## Exercise
Write out the listing below exactly, beginning at its first line and ending with the line that contains "Starting binder, 65".

## Input records
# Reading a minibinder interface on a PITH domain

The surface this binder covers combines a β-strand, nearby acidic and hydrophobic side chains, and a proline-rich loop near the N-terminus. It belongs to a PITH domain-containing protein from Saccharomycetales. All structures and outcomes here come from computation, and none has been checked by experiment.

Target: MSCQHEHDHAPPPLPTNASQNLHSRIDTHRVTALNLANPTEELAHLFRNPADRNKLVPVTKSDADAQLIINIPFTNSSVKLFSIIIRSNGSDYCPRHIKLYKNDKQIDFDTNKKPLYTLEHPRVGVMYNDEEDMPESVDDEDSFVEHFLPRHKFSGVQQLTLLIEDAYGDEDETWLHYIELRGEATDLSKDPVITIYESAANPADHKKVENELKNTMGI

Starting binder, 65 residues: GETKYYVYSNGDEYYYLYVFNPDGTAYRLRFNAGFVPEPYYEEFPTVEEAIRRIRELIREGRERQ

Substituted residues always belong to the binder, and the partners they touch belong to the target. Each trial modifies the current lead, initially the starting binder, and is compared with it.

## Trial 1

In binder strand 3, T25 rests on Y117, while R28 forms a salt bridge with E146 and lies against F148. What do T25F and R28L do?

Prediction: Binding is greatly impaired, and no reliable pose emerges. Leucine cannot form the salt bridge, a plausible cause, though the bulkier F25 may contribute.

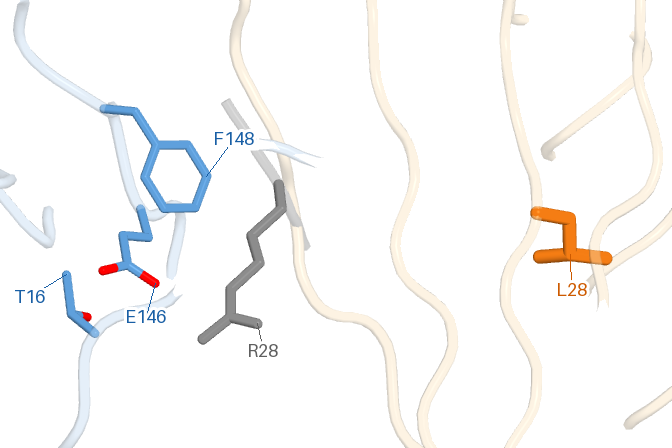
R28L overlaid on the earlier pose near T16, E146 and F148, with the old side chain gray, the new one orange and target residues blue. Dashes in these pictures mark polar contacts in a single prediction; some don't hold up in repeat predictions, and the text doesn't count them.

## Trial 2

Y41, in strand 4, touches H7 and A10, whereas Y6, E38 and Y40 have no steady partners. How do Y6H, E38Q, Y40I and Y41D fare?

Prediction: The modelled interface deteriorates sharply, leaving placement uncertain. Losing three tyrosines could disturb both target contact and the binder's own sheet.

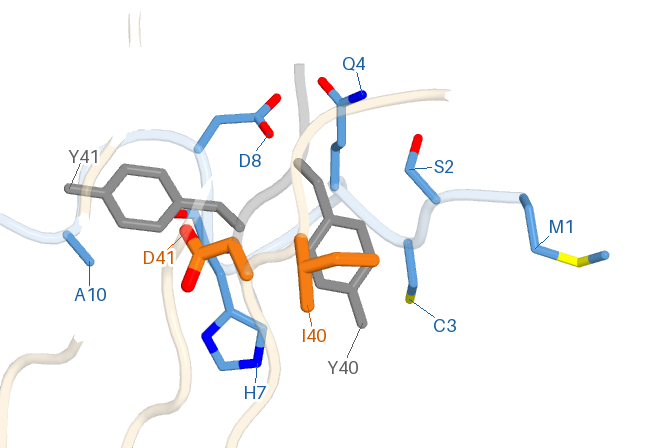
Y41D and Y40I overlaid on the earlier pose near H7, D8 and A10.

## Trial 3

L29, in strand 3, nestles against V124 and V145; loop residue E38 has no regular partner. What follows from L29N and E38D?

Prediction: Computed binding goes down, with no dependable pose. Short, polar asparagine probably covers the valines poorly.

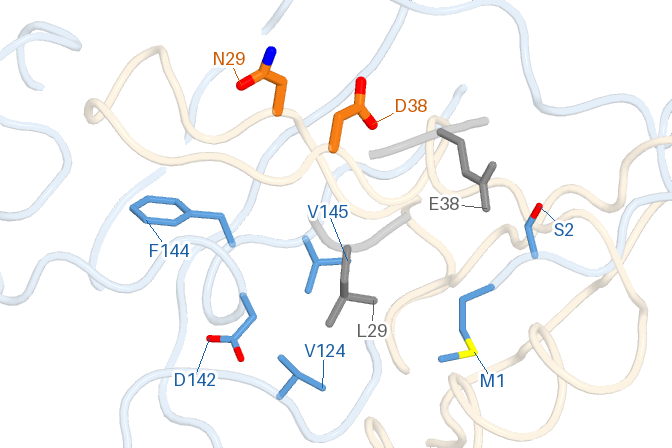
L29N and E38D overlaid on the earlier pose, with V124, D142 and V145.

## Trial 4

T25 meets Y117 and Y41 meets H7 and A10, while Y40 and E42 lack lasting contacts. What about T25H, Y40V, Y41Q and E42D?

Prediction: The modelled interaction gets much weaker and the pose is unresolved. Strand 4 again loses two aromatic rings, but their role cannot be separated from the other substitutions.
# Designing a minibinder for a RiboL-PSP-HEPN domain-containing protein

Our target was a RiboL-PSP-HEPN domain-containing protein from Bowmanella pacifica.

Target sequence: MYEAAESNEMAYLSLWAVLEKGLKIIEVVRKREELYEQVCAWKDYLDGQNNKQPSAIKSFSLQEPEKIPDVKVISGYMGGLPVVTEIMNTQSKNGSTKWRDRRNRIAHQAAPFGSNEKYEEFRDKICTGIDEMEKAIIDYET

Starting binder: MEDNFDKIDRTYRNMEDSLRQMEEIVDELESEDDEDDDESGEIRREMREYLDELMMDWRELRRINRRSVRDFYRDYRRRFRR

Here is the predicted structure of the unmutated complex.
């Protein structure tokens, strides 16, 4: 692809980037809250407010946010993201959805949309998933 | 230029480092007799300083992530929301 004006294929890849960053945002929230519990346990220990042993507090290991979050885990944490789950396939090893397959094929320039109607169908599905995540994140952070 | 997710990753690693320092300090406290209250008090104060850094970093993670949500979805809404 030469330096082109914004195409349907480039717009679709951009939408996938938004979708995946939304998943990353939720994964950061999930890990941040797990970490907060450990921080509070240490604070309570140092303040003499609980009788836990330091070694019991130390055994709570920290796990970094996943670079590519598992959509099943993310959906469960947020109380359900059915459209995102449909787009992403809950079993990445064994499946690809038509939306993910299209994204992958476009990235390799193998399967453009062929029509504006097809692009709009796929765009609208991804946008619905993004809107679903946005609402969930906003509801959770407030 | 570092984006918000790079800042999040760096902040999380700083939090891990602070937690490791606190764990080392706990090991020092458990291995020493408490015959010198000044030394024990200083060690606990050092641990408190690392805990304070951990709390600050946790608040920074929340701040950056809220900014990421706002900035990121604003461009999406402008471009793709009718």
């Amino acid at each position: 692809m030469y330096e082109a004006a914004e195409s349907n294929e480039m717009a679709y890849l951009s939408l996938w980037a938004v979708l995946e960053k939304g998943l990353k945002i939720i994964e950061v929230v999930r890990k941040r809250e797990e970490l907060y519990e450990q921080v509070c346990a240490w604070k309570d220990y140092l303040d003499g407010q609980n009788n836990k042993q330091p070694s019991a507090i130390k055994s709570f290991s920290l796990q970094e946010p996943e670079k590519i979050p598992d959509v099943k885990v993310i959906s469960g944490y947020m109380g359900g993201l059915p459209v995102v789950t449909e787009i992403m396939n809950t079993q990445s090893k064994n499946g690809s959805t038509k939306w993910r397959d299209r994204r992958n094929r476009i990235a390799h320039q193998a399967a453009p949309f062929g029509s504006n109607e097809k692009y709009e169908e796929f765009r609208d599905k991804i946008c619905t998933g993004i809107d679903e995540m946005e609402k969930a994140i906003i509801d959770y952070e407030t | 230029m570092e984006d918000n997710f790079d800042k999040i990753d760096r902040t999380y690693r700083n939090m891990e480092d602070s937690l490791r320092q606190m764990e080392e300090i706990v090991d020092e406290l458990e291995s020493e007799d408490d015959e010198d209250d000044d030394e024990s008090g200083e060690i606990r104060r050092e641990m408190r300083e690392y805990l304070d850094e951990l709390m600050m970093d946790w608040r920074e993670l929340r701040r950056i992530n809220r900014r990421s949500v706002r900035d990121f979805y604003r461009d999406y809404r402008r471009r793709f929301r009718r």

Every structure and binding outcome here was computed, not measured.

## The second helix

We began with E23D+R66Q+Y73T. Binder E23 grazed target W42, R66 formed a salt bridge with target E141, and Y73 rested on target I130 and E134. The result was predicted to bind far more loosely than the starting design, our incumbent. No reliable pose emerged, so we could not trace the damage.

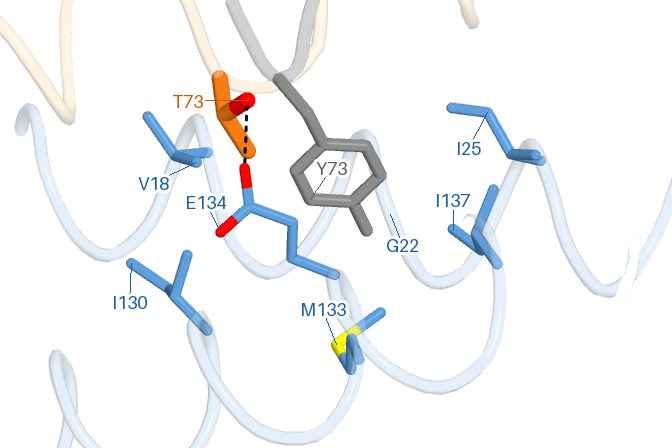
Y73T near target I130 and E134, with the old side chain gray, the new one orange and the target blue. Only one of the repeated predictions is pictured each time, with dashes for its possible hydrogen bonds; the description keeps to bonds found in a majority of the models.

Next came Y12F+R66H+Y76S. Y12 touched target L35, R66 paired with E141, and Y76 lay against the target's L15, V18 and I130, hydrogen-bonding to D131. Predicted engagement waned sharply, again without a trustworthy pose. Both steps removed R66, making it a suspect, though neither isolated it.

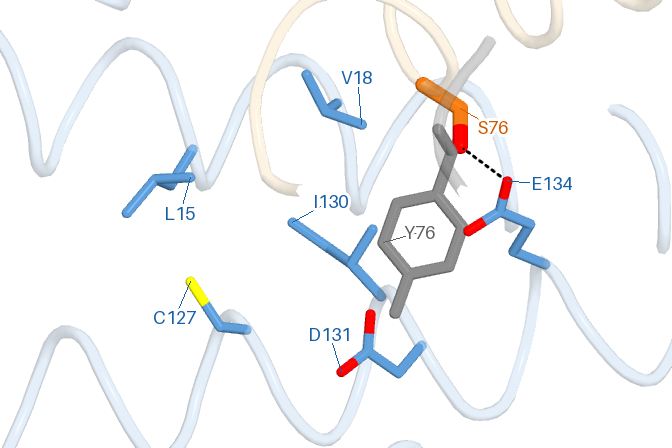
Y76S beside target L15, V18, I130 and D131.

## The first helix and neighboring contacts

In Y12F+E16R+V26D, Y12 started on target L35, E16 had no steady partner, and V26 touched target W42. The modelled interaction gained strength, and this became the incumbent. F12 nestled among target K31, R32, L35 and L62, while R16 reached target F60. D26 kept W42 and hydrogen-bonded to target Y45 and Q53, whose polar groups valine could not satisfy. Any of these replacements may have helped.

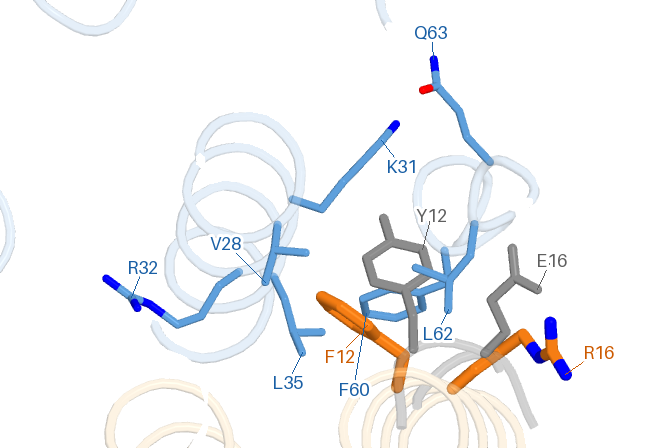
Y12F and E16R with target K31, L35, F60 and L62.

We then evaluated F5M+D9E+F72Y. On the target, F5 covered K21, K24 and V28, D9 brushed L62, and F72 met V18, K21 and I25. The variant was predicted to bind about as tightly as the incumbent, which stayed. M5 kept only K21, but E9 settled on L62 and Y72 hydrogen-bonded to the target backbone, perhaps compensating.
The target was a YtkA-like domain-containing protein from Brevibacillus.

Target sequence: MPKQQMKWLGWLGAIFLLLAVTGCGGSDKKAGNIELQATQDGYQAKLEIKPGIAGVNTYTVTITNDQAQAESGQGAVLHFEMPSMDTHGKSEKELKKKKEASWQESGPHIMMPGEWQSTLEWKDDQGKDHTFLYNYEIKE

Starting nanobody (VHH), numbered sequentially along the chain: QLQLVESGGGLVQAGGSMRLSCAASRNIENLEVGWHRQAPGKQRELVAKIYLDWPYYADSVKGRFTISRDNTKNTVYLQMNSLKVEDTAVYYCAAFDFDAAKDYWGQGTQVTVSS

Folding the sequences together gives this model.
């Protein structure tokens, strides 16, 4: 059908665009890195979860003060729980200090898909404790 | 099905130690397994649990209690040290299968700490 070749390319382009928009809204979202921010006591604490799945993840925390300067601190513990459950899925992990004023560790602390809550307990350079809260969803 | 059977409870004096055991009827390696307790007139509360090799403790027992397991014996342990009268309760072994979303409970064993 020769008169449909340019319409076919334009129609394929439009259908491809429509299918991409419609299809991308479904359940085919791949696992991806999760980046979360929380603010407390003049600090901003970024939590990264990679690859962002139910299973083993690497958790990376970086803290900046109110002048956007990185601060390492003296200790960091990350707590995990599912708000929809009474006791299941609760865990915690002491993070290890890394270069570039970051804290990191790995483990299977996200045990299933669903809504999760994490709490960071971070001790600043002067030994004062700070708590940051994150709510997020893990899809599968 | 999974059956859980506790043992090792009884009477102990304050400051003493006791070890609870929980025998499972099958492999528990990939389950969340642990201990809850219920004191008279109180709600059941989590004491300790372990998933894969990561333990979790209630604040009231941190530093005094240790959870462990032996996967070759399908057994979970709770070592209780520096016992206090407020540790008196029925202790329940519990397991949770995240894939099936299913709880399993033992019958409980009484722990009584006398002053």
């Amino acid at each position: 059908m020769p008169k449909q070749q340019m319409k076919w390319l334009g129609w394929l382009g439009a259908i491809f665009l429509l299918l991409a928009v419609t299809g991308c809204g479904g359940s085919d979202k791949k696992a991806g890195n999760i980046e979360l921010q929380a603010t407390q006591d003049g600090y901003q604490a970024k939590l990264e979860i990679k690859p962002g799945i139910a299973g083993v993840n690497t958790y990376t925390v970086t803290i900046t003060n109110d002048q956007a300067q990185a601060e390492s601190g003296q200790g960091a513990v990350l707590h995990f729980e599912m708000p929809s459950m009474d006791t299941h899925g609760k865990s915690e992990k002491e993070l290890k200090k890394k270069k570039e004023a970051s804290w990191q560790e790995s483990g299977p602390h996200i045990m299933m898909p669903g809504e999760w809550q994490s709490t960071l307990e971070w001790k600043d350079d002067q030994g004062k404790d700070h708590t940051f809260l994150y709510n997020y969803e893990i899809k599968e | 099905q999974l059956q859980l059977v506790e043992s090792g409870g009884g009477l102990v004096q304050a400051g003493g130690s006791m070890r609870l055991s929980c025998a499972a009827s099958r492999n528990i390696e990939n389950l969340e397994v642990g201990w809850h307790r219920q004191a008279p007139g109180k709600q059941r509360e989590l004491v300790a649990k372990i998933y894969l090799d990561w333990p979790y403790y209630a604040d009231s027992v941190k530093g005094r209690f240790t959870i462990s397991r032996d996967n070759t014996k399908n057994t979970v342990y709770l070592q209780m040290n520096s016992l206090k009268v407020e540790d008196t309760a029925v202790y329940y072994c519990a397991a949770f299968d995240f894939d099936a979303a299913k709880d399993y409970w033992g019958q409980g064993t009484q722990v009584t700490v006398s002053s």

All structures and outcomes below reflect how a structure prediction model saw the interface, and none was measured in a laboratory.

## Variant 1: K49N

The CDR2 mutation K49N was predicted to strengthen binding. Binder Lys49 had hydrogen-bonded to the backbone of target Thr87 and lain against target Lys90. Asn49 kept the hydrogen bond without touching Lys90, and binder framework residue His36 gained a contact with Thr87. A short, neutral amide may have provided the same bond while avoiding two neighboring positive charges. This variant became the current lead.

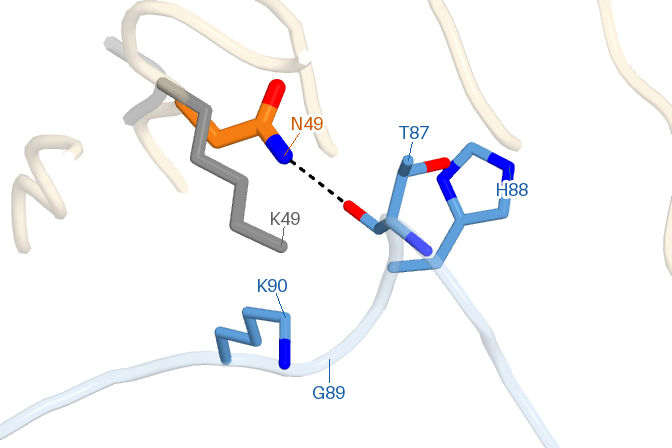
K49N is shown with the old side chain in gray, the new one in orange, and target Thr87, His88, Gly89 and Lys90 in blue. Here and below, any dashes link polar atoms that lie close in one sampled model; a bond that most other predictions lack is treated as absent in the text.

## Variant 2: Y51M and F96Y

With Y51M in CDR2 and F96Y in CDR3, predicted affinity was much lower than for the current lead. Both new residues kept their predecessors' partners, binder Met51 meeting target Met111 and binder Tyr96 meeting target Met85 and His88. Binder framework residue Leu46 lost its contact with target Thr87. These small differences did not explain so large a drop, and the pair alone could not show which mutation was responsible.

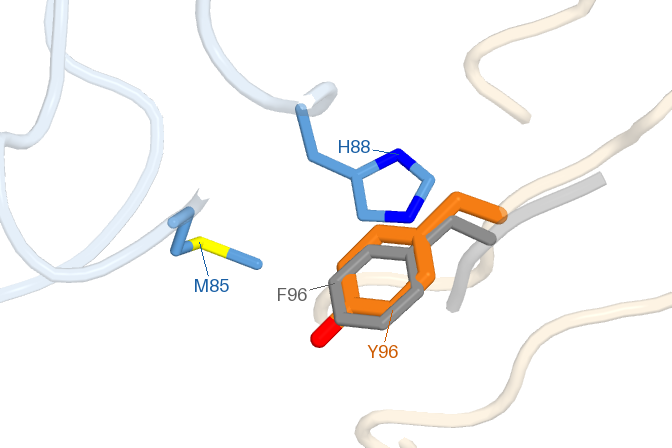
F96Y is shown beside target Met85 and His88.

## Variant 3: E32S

## Answer for this exercise
# Reading a minibinder interface on a PITH domain

The surface this binder covers combines a β-strand, nearby acidic and hydrophobic side chains, and a proline-rich loop near the N-terminus. It belongs to a PITH domain-containing protein from Saccharomycetales. All structures and outcomes here come from computation, and none has been checked by experiment.

Target: MSCQHEHDHAPPPLPTNASQNLHSRIDTHRVTALNLANPTEELAHLFRNPADRNKLVPVTKSDADAQLIINIPFTNSSVKLFSIIIRSNGSDYCPRHIKLYKNDKQIDFDTNKKPLYTLEHPRVGVMYNDEEDMPESVDDEDSFVEHFLPRHKFSGVQQLTLLIEDAYGDEDETWLHYIELRGEATDLSKDPVITIYESAANPADHKKVENELKNTMGI

Starting binder, 65 residues: GETKYYVYSNGDEYYYLYVFNPDGTAYRLRFNAGFVPEPYYEEFPTVEEAIRRIRELIREGRERQ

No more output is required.